There is no mention about individual differences in response to different vigilance enhancement methods, which is, to my mind, an important omission as the aim of the paper seems to be to provide advice about what techniques are useful. In the section on safety there is mention of subjectivity, but this is described superficially.

There are many vague statements, especially in the sections about challenges. The risks and benefits mentioned in line 523 are not useful without specifying the context. Similarly it is not clear what is meant by individuals having the right to choose their own preferences. For the most part people do choose whether or not to drink caffeinated drinks or chew gum, listen to music etc. This needs better explaining. It is also unclear what the relevance of privacy and data protection is in this context. Another example is in the section about cost. There is mention of cognitive enhancement (the main focus of the paper is vigilance, not cognitive enhancement) and how this may reduce the cost of years of education. This point is very confusing as it suggests that using cognitive enhancers could substitute further or higher education. I am sure this was not the intention as it is clear that the purpose and effect of a cognitive enhancer is entirely separate to the purpose of educational training.

The comparison of the enhancement challenges in Table 2 includes some gross over-simplifications. As an example the category “drugs” presumably includes more than wakefulness drugs such as modafinil, yet the disadvantages listed seem to be specific to that drug.

In the recommendation section the reference to “task at hand” (Line 610) is unclear. What is the task? Many different task scenarios were covered in the reviewed literature.
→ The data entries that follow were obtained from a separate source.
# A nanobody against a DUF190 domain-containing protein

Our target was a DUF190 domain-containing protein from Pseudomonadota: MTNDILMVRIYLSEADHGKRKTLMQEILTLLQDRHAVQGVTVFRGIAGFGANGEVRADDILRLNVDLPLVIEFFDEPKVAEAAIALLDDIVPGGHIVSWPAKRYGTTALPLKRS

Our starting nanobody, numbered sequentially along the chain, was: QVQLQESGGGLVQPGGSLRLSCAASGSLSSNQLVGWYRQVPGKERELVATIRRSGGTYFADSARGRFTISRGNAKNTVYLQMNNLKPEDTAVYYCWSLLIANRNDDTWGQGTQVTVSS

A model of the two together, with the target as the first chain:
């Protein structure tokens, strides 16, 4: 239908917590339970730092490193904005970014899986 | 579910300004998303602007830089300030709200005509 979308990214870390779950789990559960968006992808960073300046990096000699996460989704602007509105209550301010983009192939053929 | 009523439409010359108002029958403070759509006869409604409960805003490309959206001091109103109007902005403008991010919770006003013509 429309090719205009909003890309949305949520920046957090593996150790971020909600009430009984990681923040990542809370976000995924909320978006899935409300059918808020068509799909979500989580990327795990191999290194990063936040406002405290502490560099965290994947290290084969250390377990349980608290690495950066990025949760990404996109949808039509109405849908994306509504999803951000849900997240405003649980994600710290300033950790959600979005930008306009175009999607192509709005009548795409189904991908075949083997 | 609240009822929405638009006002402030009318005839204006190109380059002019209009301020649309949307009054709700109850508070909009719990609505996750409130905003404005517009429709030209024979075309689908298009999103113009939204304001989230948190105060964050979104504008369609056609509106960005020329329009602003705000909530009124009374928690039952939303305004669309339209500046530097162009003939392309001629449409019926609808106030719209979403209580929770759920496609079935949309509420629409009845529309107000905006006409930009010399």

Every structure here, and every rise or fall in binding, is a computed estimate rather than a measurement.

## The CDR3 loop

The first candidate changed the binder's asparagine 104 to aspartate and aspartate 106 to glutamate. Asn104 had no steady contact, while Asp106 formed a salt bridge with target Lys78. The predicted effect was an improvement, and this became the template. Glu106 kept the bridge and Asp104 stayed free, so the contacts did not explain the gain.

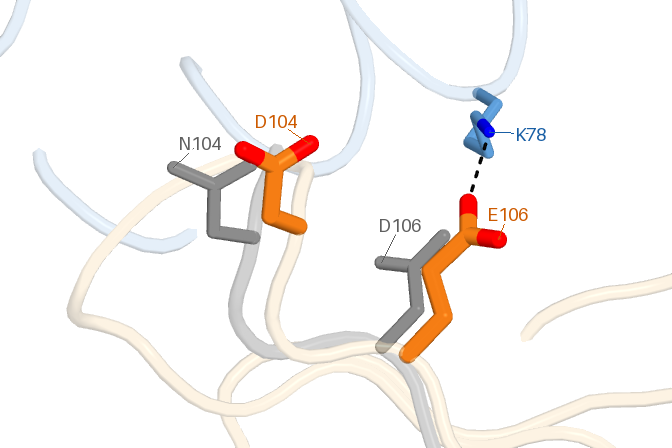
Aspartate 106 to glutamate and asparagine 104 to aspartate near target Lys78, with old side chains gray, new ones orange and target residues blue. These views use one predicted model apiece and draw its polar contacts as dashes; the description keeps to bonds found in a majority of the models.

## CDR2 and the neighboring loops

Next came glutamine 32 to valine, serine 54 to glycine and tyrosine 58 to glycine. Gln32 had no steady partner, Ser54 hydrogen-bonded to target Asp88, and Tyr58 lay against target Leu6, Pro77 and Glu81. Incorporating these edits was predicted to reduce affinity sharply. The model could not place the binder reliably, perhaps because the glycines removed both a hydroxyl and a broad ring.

The terminology can be confusing. For example the reference to “conventional” enhancement is unclear. Conventional in what sense? (e.g. line 378). Is Fragrance administration conventional in the same way that caffeine is?

The writing would benefit from rigorous proof reading as there are errors in grammar and use of some vocabulary. This makes the writing difficult to follow at times. Examples include not using pronouns and articles appropriately, a consistency of tense, and repeated use of “besides” to begin sentence, referring to research as “works”, not using plurals correctly.

The citations are inconsistent as sometimes the author names are used, but mostly only the reference number is provided. For ease of reading it tends to be better to use the author names when these are being referred to in the sentence, rather than just the number. One example of numerous instances is line 212 “Similarly, the study by [110] has applied…” The author name(s) followed by the reference number would make this easier to read.

Line 409 – what is the relevance of haemodyalisis? Some more context would make this information more useful.

All footnote numbers should be in superscript.

Reviewer 2 Report

A very comprehensive and well organized review of the literature on vigilance. Pros and cons of various strategies are presented, and the extent to which more research is needed on certain topics is clearly outlined. Recommendations for application of vigilance enhancing strategies and for future research are thoughtful and a good way to conclude the review.

There are minor typos---"gaming" is misspelled in Table 2, and there are a few sentence that a native English reader would catch as slightly ungrammatical. Nothing that makes the paper a challenge to read, but if fixed it would elevate the paper.

The Tables are comprehensive and helpful. However, as formatted, there are places where words are being wrapped at inappropriate places. These Tables will be difficult to format "perfectly", but putting in the effort here will make a bit difference.

On line 148 there is an in-text citation that is formatted unlike others in the paper.